A short hike in February with Steve Howell (author of Gulls of the Americas, A Field Guide to the Birds of Mexico and Northern Central America, and most recently Petrels, Albatrosses & Storm-Petrels of North America among many others) on Pine Mountain in Marin county, CA to look at three of the four Fox Sparrow races (sooty, thick-billed, and slate-colored) got me thinking about the species concept. This trip was followed by some interesting discussions with Steve on how to define species, and some major problems with the AOU. In part one of this series I will discuss very basically about the idea of the species, and some of the ways species (at least for birds) come about. In later posts I will discuss some of the ways that biologists delimit species, and how these ideas pertain to Fox Sparrow races (the four probably represent separate species but have not been split). Further, I will attempt to discuss possible ways to deal with the problem of delimiting species. I will not, however, write an in depth criticism of how the AOU Committee on Classification and Nomenclature (CCN) should do their job (I would not be authoritative on this matter, but if you are interested Steve Howell wrote a very informative commentary on the forty-first supplement to the AOU checklist that covers some examples of inconsistent decisions made by the CCN in the past and the need to standardize a system for taxonomy).
Though there is much debate in biology on how to best delimit species, most biologists agree that a species is the smallest evolutionarily independent unit. Speciation is the evolutionary process leading to the rise of new species - a consequence of gene flow (essentially gene flow is just interbreeding between two populations; gene flow between populations means speciation won't occur), mutation, natural selection, and genetic drift (changes in gene frequencies due to random chance alone) acting on separated populations. The most common form, known as allopatric speciation, involves geographic isolation between two populations that then diverge as the aforementioned processes act differently on each population. Geography, ecology, and genetics all play a major role in this process. Despite such wide agreement on how species arise and what they are in the most basic sense, there are a lot, in fact more than 25, of species concepts out there, each with a different way of classifying species.

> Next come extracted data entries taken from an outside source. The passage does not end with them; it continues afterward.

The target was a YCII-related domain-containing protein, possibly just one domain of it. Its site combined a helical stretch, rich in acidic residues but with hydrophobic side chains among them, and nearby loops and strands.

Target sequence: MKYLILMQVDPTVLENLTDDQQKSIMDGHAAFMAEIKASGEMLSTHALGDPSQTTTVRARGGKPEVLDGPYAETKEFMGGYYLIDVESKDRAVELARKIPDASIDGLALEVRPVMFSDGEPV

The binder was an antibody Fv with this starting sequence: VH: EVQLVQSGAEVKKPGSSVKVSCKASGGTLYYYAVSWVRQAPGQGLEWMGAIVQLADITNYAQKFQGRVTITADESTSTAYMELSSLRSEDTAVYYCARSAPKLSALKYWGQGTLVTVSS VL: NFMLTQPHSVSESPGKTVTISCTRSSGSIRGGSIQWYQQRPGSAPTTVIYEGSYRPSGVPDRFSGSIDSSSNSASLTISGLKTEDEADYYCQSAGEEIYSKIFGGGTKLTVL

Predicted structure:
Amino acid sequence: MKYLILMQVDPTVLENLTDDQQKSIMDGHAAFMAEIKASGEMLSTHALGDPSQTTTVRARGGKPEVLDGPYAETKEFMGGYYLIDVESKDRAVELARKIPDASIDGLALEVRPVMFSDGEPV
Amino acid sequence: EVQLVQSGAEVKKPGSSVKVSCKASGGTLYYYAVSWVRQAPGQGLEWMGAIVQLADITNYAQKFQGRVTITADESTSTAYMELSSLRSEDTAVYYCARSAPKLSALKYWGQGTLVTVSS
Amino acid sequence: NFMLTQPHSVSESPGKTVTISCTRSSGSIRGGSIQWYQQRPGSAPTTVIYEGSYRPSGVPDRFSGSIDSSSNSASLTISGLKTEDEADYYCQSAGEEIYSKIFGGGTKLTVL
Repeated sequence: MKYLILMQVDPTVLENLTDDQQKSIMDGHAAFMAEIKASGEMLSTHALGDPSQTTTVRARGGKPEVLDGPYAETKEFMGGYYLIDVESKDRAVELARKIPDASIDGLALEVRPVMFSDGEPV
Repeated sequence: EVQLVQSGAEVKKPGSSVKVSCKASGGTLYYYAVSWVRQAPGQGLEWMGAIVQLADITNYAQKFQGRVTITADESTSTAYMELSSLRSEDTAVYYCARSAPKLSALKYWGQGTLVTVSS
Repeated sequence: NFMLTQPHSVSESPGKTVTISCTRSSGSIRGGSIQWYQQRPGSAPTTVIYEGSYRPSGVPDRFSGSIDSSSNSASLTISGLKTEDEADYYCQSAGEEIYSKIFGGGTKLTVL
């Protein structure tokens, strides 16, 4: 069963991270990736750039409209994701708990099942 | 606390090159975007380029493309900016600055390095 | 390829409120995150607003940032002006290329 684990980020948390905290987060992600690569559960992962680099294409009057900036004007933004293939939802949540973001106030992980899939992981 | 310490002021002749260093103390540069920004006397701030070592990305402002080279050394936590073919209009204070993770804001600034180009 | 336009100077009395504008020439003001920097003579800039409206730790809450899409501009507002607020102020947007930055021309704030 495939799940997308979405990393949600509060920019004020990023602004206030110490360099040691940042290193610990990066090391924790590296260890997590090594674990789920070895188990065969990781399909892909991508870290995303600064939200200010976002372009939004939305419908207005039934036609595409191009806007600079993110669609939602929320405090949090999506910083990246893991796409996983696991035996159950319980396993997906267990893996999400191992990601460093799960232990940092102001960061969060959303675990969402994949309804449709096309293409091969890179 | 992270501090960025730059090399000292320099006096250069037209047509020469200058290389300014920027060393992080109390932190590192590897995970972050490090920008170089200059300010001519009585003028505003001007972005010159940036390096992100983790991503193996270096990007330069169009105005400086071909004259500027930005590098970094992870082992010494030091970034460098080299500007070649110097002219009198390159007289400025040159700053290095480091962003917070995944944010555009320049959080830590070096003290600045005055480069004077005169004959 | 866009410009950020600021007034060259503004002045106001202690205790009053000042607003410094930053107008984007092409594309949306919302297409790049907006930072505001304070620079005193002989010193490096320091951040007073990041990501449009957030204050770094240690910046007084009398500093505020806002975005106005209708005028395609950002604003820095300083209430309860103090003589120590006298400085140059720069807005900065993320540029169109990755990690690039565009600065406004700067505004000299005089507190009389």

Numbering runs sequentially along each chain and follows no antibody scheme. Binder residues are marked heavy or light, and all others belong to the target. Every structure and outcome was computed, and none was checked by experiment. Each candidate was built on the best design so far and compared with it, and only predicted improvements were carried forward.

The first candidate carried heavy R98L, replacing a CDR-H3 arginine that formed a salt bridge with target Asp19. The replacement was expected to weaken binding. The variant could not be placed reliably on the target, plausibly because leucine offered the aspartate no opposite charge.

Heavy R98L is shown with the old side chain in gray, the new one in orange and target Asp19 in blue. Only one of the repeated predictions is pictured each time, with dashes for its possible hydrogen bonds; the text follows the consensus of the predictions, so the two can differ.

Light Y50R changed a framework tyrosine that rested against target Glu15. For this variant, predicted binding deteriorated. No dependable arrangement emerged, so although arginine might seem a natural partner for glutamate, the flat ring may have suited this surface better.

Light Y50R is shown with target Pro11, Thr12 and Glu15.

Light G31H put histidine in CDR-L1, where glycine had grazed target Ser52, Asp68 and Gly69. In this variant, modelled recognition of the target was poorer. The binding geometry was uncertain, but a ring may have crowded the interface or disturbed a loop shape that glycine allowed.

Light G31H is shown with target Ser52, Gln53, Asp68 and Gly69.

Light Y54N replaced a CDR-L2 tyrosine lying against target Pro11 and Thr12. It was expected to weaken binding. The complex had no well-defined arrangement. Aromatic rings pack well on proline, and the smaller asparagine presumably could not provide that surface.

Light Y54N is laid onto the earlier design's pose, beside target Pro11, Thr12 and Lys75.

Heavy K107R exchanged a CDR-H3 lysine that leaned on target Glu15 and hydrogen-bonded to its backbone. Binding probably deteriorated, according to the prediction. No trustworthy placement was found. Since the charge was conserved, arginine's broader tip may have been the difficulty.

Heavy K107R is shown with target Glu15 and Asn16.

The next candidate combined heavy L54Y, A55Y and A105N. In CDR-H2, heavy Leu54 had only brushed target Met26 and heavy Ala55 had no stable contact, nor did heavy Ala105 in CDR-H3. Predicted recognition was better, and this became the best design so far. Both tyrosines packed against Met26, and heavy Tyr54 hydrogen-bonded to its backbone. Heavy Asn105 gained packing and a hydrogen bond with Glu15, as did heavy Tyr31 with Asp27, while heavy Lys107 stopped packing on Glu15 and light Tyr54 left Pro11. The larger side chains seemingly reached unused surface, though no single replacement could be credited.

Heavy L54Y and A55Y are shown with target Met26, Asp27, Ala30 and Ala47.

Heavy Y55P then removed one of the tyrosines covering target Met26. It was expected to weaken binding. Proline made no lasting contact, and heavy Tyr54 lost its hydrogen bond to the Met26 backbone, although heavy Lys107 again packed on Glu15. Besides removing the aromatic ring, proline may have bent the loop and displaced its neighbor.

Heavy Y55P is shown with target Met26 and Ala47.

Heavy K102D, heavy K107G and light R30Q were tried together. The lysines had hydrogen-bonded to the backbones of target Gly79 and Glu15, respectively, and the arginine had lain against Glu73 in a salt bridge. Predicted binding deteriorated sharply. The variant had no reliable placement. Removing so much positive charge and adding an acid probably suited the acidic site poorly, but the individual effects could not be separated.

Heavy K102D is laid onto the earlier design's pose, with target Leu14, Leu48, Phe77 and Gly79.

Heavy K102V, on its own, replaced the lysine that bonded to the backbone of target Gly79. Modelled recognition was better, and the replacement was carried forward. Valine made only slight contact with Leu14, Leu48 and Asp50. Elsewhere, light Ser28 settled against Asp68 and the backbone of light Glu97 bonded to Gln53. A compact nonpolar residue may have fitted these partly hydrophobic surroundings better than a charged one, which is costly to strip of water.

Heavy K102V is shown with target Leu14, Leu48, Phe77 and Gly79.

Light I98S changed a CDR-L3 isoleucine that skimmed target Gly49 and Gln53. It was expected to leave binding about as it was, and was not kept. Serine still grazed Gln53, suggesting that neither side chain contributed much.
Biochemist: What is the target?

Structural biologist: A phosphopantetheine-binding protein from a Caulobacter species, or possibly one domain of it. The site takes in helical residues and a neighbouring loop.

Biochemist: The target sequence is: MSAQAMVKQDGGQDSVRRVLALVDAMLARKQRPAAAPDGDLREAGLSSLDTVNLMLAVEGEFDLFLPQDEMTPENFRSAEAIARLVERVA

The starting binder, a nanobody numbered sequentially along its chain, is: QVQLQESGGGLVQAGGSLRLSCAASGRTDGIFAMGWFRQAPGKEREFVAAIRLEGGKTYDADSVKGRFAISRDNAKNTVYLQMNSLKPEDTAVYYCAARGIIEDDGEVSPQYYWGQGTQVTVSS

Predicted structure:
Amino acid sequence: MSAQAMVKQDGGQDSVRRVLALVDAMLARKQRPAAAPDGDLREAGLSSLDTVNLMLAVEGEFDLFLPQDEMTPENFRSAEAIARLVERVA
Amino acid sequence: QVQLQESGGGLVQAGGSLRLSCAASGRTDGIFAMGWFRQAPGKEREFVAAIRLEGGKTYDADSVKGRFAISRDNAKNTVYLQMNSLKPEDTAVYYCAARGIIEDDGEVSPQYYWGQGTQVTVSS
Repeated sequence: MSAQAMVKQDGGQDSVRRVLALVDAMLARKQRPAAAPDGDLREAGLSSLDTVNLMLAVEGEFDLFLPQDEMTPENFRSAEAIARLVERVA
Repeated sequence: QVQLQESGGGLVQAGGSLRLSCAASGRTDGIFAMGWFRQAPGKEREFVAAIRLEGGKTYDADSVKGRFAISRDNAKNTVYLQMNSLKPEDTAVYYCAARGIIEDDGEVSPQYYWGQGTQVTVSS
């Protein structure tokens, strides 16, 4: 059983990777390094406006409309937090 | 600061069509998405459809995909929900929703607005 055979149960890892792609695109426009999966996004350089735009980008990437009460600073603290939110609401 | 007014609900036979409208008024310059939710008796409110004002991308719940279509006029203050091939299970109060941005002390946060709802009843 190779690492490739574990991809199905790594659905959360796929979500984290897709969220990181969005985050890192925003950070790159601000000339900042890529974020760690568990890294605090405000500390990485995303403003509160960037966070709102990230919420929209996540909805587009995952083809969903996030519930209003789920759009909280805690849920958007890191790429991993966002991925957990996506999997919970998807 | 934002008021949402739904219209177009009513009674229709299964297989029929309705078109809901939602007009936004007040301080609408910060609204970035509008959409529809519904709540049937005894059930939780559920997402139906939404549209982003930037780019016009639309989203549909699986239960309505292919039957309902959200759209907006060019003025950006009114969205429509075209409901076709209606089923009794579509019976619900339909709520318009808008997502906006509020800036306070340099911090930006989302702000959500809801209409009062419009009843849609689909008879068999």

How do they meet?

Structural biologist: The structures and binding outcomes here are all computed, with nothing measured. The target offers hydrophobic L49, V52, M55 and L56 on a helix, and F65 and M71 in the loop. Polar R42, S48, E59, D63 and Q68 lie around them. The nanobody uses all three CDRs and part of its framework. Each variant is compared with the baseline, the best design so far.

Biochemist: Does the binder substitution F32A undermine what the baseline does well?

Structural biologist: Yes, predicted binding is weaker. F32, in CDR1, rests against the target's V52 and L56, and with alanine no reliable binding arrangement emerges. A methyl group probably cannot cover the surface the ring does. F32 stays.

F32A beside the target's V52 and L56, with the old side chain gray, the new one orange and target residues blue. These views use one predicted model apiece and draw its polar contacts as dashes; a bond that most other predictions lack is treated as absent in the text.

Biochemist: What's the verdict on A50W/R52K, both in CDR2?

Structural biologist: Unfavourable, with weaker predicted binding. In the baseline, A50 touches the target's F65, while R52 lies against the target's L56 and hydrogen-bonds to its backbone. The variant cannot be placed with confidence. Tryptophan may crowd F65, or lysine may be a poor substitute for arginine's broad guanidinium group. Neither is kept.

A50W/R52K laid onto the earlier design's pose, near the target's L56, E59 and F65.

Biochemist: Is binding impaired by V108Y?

Still, to most, if not all, people the basic idea of the species is not difficult to grasp. I would argue that for the most part what a species is, is intuitive. We know that Northern Cardinal is not the same as a Greater Roadrunner. They look nothing alike, they make different vocalizations, they have different habits, live in different habitats, and so on. A little more subtly, most people could tell that a Yellow Warbler is different than a Wilson's Warbler if compared next to each other. However, more difficult, but arguably as intuitive is deciding when cryptic species are different. We know that Willow and Alder flycatchers are not the same. They may look the same (almost) and have awfully similar habits, but they make different vocalizations, have different DNA, and so on.
One use of bird song is to help distinguish between other species. Prothonotary Warbler, Magee Marsh, OH [Photo by Lukas Musher] |
In the words of the great ecologist, Ernst Mayr, species are "natural kinds." Ultimately, though, a species in it's most basic definition is just an entity that evolved independently of other such entities. In order to be independent, and thus for speciation to occur, they must not breed with other such entities during the course of their evolution. In the next part of this series I will discuss some of the major ways of delimiting species in biology.